DESCRIPTION OF THE TASK:
Your response should reproduce every line of the entries that contains the word "step".

DATA:
==============================

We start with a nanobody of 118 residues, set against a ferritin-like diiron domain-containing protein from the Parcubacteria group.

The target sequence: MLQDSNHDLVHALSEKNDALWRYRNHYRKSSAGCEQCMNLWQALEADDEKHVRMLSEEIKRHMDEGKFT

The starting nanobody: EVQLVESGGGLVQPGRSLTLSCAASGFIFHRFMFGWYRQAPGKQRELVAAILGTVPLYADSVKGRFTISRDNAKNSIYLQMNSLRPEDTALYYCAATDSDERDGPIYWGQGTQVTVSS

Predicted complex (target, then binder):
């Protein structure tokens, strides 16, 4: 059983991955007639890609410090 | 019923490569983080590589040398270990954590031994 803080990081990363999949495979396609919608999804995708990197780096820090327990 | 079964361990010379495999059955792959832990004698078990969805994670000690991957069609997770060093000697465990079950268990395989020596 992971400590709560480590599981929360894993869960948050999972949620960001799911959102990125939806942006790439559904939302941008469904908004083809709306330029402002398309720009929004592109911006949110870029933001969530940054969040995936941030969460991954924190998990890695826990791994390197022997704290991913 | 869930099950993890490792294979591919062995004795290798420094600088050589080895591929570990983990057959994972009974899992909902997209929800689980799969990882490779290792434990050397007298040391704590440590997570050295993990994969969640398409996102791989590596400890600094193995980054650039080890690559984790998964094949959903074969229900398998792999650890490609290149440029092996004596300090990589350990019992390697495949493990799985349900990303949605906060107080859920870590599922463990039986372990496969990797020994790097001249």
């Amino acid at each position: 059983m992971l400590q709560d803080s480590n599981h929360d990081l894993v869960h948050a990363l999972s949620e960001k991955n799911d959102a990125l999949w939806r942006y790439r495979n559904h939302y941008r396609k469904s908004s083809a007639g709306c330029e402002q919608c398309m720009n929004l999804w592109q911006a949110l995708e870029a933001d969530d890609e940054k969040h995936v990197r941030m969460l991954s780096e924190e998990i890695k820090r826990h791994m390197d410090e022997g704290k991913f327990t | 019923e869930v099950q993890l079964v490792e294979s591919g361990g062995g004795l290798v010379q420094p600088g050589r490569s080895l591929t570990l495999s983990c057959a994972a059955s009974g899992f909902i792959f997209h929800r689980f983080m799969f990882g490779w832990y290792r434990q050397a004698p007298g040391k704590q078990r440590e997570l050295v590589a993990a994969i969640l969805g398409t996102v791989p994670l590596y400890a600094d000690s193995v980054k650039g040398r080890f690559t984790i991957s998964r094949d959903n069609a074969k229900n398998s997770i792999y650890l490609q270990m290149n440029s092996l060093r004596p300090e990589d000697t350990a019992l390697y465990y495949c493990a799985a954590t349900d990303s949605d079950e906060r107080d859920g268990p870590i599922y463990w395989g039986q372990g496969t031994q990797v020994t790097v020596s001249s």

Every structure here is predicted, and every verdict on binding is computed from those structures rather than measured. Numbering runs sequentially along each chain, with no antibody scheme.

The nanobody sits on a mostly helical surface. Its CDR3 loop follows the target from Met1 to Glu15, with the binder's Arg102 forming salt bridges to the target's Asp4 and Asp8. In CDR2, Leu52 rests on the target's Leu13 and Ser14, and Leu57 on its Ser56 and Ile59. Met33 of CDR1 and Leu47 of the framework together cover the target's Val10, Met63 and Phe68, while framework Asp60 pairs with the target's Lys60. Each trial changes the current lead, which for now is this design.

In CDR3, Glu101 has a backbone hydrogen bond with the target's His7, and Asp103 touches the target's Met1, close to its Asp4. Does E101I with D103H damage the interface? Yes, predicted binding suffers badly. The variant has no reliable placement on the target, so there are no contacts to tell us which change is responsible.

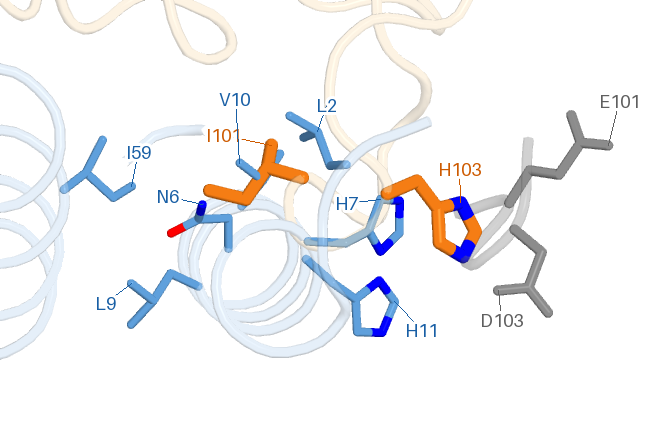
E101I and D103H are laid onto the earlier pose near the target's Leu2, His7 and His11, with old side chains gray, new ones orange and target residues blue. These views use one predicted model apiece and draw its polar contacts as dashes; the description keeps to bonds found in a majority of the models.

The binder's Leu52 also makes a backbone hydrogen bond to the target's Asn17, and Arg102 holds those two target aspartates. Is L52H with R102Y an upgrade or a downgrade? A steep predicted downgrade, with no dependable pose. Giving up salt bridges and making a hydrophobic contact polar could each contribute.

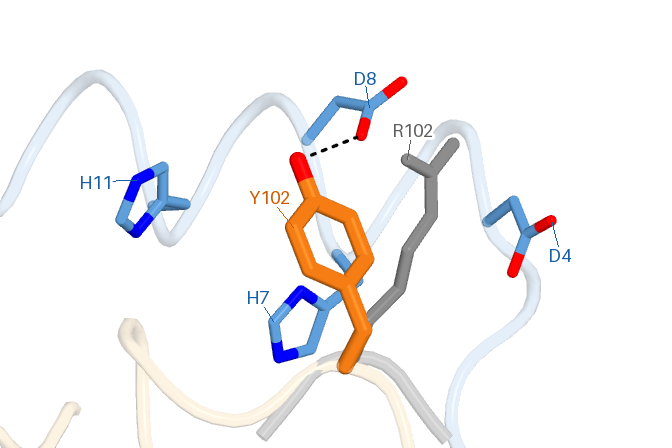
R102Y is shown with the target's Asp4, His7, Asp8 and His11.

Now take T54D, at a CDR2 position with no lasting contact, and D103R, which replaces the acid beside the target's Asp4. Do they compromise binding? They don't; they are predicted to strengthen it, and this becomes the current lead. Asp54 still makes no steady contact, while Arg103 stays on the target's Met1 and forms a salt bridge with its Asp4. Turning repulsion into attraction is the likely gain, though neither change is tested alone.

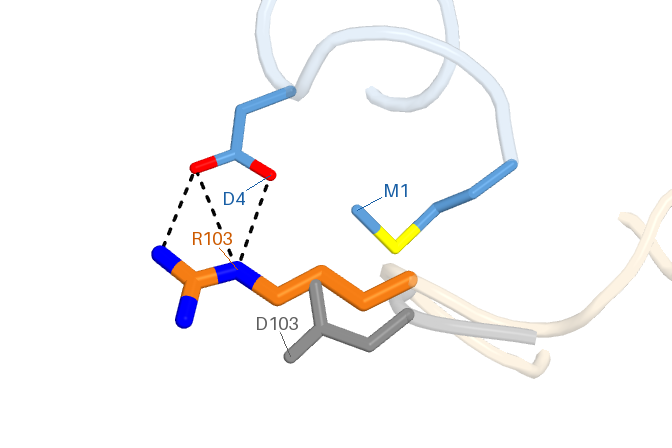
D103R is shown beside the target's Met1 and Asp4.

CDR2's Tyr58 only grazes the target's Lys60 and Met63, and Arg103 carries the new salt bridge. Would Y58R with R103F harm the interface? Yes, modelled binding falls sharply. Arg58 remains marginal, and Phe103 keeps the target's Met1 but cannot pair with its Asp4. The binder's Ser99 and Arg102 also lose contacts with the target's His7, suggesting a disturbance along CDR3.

==============================

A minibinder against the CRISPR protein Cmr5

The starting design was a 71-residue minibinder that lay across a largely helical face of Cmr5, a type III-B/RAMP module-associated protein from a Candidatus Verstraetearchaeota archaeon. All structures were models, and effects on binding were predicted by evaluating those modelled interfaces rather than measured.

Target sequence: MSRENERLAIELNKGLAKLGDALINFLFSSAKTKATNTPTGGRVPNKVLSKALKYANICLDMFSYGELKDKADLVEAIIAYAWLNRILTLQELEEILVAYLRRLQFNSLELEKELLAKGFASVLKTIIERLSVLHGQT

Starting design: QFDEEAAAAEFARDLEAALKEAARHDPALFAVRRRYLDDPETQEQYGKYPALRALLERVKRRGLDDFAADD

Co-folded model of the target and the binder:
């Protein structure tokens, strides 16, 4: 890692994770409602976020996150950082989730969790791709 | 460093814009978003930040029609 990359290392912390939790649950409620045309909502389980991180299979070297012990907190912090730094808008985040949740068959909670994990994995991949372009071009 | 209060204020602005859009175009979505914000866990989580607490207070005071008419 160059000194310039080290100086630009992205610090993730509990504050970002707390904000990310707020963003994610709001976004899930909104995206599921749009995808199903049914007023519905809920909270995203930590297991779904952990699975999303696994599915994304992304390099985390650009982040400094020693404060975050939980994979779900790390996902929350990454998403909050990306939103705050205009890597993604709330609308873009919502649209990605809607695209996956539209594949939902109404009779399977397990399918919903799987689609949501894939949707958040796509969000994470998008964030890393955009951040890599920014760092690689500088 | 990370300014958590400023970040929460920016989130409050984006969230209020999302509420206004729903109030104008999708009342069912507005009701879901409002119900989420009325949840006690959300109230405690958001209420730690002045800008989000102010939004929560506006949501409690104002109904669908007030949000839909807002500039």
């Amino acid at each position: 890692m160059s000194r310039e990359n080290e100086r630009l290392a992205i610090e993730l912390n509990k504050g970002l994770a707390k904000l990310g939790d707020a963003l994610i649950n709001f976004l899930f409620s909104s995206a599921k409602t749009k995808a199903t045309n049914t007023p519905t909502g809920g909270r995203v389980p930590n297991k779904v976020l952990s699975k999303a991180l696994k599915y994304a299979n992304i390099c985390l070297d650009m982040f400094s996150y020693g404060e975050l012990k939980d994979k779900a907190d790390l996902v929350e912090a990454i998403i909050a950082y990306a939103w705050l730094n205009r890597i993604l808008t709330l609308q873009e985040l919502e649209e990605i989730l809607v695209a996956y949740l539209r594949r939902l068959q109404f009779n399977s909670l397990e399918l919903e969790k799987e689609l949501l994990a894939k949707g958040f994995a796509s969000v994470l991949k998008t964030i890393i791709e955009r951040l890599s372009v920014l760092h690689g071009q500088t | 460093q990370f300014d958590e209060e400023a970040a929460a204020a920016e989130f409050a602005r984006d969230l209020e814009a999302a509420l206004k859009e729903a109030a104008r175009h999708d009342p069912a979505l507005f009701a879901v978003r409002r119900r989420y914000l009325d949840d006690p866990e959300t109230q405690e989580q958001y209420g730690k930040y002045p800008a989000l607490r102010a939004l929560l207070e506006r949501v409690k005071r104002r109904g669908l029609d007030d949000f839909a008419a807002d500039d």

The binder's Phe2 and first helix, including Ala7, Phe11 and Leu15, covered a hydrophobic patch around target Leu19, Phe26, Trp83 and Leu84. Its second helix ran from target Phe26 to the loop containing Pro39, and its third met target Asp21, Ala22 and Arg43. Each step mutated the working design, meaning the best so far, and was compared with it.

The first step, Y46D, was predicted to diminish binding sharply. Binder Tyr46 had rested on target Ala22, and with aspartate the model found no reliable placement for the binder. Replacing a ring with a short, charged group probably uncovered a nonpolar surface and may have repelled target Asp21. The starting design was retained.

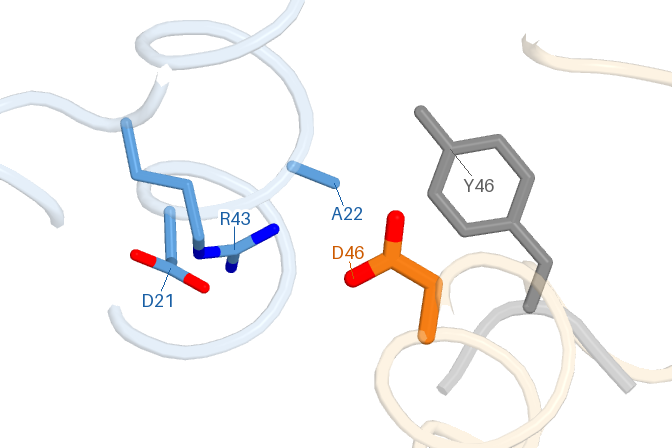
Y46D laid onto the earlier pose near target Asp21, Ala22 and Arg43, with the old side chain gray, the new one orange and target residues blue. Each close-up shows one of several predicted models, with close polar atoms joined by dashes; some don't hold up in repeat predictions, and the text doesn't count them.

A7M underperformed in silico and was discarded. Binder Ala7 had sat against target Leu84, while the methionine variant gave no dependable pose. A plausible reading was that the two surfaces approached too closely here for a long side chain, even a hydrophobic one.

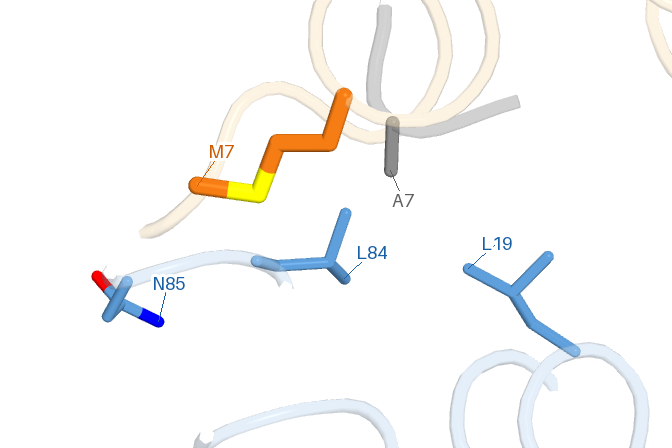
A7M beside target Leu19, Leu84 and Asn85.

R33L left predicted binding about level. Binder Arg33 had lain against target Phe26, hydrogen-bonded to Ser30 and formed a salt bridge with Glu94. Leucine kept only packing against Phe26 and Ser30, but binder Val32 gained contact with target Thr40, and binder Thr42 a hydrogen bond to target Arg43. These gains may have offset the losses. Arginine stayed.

==============================

EXERCISE RESPONSE:
The binder's Phe2 and first helix, including Ala7, Phe11 and Leu15, covered a hydrophobic patch around target Leu19, Phe26, Trp83 and Leu84. Its second helix ran from target Phe26 to the loop containing Pro39, and its third met target Asp21, Ala22 and Arg43. Each step mutated the working design, meaning the best so far, and was compared with it.
The first step, Y46D, was predicted to diminish binding sharply. Binder Tyr46 had rested on target Ala22, and with aspartate the model found no reliable placement for the binder. Replacing a ring with a short, charged group probably uncovered a nonpolar surface and may have repelled target Asp21. The starting design was retained.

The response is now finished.